MATH1251 Questions HELP (1 Viewer)

HeyJes · Oct 12, 2016

I feel like this is HSC again haha just with different questions

Spirits the same

InteGrand · Oct 12, 2016

1008 said:
(a) Using the notation in the suggestion provided, I get a'(x) = 1-2x and b'(x) = 2y.

If I then set these to equal 0, I get x = 1/2 and y = 0. I also used parts of my original approach to determine the other critical points. However, none of these provide the maximum value that is provided in the answers, at the point (1/2, 2) = 17/4, while the maximum I get is at (0,2) = 4. However, my minimas match.

(b) Sorry, but I have no idea how to approach this one...

Note for a), you just need to maximise and minimise x - x^2 for x in [0, 3] and maximise and minimise y^2 for y in [0,2] (the latter obviously has min. value 0 and max. value 4, no real calculations needed).
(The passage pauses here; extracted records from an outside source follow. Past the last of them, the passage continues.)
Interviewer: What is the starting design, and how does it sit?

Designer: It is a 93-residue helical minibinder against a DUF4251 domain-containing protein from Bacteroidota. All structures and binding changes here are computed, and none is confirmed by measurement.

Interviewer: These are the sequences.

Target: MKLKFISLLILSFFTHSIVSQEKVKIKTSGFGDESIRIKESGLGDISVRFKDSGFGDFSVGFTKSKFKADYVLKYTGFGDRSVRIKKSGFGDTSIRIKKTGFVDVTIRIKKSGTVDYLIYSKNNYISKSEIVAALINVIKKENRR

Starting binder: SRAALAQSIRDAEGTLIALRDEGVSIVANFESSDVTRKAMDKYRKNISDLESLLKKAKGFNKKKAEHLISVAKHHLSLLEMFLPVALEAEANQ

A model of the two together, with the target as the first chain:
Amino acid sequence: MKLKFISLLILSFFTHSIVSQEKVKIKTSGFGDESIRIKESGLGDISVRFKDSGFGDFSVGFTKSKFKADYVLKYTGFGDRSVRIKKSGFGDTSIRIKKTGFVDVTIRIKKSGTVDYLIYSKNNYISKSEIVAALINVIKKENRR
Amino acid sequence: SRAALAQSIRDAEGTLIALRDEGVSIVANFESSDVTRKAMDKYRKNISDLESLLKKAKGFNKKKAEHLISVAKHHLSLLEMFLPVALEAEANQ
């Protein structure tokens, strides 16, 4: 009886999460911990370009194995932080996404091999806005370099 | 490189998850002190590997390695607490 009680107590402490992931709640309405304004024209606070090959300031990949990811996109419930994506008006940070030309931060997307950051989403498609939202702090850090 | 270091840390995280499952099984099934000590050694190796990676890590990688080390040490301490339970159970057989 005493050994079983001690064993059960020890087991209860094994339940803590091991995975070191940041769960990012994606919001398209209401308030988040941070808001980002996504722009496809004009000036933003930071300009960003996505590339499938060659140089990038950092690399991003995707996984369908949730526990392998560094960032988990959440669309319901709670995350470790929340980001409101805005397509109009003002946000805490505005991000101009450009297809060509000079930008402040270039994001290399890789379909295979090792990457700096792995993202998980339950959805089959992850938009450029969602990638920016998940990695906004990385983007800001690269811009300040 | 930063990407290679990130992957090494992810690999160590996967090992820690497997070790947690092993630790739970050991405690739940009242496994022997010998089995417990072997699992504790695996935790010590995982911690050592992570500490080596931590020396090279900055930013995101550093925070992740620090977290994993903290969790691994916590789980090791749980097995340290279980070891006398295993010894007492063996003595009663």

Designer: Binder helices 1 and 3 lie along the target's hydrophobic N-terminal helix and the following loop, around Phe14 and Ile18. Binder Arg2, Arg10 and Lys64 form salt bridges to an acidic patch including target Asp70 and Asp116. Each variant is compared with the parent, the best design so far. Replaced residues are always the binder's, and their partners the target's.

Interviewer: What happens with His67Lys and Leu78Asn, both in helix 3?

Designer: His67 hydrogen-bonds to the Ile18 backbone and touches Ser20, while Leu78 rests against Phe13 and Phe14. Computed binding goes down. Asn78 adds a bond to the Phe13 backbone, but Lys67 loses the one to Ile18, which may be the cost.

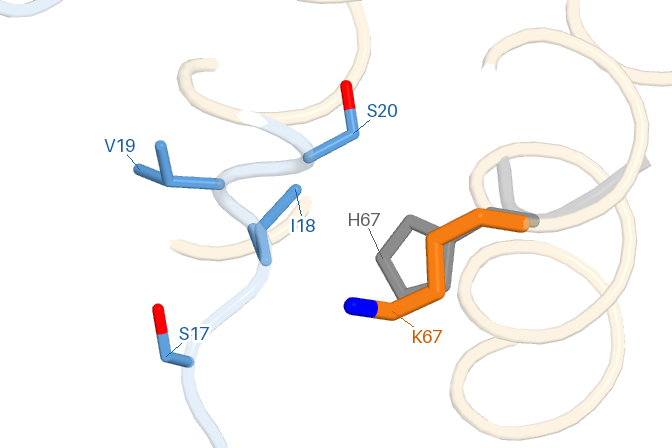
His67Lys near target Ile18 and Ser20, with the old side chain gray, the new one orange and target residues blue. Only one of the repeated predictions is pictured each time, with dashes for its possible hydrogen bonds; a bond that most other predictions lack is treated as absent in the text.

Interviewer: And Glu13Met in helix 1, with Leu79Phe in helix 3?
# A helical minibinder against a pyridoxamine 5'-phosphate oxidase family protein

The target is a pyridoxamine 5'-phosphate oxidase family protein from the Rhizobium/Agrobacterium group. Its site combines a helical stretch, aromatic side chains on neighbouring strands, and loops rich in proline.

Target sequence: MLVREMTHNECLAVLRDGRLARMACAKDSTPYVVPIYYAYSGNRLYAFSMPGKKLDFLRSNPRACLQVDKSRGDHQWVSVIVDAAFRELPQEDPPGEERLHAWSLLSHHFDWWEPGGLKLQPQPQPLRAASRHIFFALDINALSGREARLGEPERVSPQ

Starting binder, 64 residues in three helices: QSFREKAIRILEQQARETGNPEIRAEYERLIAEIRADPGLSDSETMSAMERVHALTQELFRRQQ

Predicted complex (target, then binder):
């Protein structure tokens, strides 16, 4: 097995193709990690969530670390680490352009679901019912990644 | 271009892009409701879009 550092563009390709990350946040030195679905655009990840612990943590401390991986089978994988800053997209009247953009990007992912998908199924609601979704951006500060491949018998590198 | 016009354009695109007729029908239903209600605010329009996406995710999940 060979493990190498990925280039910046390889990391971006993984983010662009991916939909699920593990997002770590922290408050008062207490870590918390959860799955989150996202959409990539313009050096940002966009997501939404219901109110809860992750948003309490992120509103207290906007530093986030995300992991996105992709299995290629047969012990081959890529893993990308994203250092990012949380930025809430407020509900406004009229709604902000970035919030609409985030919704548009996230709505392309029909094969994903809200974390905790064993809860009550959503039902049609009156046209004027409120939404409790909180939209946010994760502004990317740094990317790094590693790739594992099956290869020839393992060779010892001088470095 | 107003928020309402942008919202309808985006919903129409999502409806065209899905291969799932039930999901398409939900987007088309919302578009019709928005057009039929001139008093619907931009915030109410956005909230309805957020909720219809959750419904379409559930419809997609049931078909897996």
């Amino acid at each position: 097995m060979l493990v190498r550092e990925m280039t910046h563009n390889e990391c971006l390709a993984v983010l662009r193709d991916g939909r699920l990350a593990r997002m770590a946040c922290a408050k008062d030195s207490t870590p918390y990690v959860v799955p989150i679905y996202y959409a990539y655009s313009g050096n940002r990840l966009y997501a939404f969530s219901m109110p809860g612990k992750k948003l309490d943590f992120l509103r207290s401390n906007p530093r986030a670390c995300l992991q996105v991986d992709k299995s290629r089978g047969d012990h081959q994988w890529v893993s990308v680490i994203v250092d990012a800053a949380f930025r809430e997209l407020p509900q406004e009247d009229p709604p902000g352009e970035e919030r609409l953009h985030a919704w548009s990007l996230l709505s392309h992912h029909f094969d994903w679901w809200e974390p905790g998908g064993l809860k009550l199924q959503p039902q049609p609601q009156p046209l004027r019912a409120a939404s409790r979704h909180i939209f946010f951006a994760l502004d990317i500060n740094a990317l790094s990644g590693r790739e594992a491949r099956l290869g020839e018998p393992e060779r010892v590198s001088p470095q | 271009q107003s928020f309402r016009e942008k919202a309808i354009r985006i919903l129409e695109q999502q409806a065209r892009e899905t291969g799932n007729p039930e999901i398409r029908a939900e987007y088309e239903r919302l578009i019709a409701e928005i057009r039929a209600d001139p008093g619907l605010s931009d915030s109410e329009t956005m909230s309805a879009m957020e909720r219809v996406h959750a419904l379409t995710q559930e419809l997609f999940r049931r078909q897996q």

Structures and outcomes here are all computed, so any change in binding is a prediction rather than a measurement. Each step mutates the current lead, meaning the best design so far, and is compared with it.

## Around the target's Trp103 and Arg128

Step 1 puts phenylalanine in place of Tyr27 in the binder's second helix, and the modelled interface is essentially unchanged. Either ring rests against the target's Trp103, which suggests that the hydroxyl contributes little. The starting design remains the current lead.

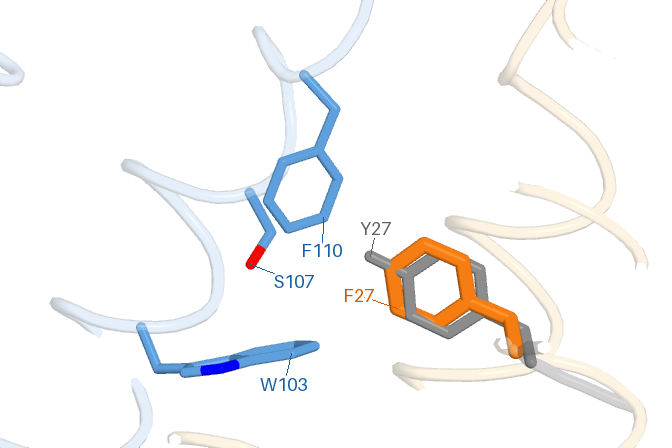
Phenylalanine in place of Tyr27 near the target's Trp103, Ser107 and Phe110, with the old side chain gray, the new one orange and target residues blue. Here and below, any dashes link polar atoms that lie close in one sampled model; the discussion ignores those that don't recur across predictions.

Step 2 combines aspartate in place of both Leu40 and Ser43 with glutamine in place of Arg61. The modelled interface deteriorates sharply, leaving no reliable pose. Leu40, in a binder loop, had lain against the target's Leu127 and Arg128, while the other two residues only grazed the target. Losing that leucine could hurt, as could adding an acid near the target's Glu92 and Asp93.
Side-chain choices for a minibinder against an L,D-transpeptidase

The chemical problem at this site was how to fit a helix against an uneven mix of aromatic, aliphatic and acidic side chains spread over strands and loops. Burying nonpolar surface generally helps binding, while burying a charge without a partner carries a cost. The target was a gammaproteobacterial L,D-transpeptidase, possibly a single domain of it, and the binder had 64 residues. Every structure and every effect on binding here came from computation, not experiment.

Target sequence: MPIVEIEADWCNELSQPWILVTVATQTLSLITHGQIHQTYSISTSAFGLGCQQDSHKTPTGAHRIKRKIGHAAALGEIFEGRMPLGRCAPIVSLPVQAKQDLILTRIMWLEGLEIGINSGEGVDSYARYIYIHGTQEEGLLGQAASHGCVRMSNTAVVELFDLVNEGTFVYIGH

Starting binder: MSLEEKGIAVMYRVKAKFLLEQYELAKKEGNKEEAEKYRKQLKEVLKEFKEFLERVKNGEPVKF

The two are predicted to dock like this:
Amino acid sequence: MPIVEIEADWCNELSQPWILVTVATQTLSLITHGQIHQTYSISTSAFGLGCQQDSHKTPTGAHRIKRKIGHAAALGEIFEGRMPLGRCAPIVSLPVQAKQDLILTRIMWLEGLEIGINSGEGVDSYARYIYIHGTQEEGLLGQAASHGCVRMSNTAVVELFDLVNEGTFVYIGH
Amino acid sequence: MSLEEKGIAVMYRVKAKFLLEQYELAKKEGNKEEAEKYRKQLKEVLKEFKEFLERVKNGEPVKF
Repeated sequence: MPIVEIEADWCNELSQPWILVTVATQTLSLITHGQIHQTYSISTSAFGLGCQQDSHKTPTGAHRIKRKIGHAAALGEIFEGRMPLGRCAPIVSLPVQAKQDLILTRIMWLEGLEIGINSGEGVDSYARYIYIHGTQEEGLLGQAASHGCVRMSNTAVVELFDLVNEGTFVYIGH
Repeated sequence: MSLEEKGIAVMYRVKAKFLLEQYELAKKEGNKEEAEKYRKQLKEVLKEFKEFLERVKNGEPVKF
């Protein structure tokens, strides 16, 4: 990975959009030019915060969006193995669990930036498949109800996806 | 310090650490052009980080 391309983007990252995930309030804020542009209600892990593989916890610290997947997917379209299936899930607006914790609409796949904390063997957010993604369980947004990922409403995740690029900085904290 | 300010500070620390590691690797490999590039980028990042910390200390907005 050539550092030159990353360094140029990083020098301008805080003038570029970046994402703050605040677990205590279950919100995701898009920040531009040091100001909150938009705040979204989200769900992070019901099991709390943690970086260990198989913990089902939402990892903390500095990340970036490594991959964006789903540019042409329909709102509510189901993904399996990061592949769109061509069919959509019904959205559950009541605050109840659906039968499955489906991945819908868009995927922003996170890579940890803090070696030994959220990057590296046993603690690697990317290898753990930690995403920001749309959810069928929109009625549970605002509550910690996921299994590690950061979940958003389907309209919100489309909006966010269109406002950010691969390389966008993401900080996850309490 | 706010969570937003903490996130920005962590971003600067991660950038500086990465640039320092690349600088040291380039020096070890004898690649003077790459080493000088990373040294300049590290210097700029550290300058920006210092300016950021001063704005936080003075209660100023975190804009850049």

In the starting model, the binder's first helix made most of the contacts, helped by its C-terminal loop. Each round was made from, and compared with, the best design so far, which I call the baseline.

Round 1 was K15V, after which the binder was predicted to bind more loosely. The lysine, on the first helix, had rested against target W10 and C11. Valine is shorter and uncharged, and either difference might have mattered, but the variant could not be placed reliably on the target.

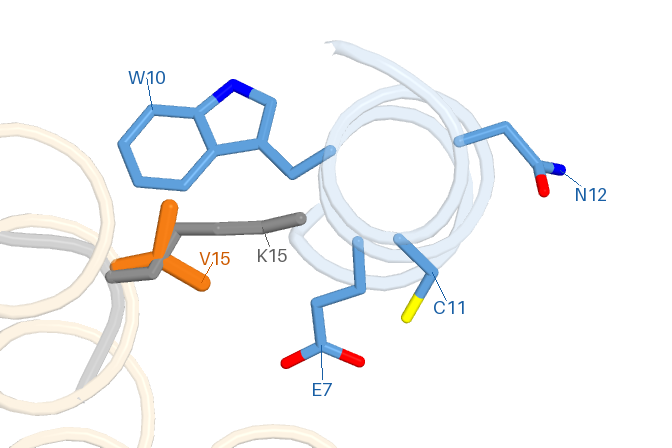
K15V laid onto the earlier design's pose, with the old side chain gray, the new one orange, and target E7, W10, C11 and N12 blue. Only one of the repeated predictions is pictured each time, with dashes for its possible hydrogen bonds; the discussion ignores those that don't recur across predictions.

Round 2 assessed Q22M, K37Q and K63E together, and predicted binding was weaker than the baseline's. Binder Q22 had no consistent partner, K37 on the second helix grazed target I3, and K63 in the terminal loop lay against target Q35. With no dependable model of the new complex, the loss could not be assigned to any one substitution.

Add the max. values to get f(x,y)'s max. and add the min. values to get the min.

When you found the stationary points of a(x) and b(y), the stat. point for a(x) was a max., but for b(y) was a min. So adding these isn't helpful, since we need to add min's and add max's.

InteGrand · Oct 12, 2016

1008 said:
(a) Using the notation in the suggestion provided, I get a'(x) = 1-2x and b'(x) = 2y.

If I then set these to equal 0, I get x = 1/2 and y = 0. I also used parts of my original approach to determine the other critical points. However, none of these provide the maximum value that is provided in the answers, at the point (1/2, 2) = 17/4, while the maximum I get is at (0,2) = 4. However, my minimas match.

(b) Sorry, but I have no idea how to approach this one...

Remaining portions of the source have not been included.